→ **TASK DETAILS**
Starting at the line that contains "Residues are numbered", reproduce every line through the end of the entries below, with no pictures in the copy.

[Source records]

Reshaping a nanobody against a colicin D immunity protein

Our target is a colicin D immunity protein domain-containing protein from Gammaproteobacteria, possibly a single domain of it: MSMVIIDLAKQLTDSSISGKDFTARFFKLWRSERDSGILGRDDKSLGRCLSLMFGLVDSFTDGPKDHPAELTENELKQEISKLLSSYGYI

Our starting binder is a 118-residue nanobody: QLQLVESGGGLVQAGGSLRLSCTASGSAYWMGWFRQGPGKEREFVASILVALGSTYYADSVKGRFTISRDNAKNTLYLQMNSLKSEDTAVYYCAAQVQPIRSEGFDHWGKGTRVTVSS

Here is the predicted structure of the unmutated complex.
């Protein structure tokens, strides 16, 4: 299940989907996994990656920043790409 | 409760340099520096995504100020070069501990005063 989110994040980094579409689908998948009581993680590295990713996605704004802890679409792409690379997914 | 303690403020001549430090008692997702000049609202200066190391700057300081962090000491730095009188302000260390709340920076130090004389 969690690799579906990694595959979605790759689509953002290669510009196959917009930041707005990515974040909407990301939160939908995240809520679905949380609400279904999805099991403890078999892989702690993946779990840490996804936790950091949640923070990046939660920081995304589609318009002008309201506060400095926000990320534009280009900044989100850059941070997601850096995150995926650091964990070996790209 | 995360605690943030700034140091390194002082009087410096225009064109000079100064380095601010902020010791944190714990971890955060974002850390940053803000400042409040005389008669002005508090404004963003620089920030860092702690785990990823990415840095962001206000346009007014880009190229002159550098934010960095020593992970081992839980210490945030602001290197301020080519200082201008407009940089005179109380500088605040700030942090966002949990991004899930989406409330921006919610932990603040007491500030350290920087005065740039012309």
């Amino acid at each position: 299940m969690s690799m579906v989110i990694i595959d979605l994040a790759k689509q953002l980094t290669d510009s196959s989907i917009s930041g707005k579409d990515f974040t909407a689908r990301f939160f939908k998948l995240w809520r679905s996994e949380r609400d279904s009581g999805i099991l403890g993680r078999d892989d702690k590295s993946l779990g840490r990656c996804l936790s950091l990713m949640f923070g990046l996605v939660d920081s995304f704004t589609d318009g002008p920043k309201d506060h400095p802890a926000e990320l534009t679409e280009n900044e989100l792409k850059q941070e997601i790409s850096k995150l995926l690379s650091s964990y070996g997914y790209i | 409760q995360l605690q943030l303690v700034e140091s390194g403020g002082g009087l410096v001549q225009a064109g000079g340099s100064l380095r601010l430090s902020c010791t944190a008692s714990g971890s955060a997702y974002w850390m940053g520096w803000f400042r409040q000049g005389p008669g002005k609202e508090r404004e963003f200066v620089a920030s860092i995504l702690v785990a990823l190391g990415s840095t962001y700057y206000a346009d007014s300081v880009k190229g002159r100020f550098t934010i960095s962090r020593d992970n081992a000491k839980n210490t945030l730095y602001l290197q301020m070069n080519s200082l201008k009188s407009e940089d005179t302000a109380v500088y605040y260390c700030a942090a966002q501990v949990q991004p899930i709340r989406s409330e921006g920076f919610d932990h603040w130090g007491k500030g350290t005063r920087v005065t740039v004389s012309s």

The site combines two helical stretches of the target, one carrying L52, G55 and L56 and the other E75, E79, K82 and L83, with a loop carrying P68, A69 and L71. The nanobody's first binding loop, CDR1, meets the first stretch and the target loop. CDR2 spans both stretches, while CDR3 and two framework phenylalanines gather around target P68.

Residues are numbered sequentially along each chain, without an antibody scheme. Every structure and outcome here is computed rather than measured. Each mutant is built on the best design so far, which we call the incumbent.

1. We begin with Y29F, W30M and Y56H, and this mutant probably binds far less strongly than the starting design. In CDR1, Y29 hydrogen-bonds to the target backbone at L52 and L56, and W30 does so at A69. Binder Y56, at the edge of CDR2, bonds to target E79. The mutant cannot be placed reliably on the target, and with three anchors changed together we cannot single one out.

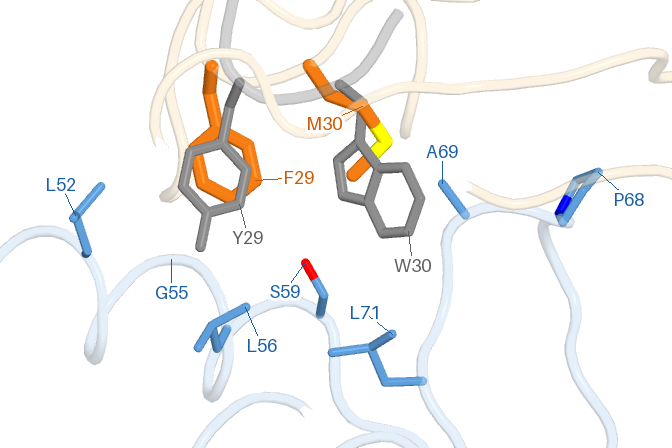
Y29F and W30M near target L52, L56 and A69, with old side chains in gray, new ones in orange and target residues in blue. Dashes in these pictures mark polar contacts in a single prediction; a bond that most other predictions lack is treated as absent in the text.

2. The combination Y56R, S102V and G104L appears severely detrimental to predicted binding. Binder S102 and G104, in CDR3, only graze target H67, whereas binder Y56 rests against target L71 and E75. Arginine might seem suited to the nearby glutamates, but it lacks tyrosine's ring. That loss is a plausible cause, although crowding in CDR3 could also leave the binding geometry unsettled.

→ **ANSWER AREA**
Residues are numbered sequentially along each chain, without an antibody scheme. Every structure and outcome here is computed rather than measured. Each mutant is built on the best design so far, which we call the incumbent.

1. We begin with Y29F, W30M and Y56H, and this mutant probably binds far less strongly than the starting design. In CDR1, Y29 hydrogen-bonds to the target backbone at L52 and L56, and W30 does so at A69. Binder Y56, at the edge of CDR2, bonds to target E79. The mutant cannot be placed reliably on the target, and with three anchors changed together we cannot single one out.

Y29F and W30M near target L52, L56 and A69, with old side chains in gray, new ones in orange and target residues in blue. Dashes in these pictures mark polar contacts in a single prediction; a bond that most other predictions lack is treated as absent in the text.

2. The combination Y56R, S102V and G104L appears severely detrimental to predicted binding. Binder S102 and G104, in CDR3, only graze target H67, whereas binder Y56 rests against target L71 and E75. Arginine might seem suited to the nearby glutamates, but it lacks tyrosine's ring. That loss is a plausible cause, although crowding in CDR3 could also leave the binding geometry unsettled.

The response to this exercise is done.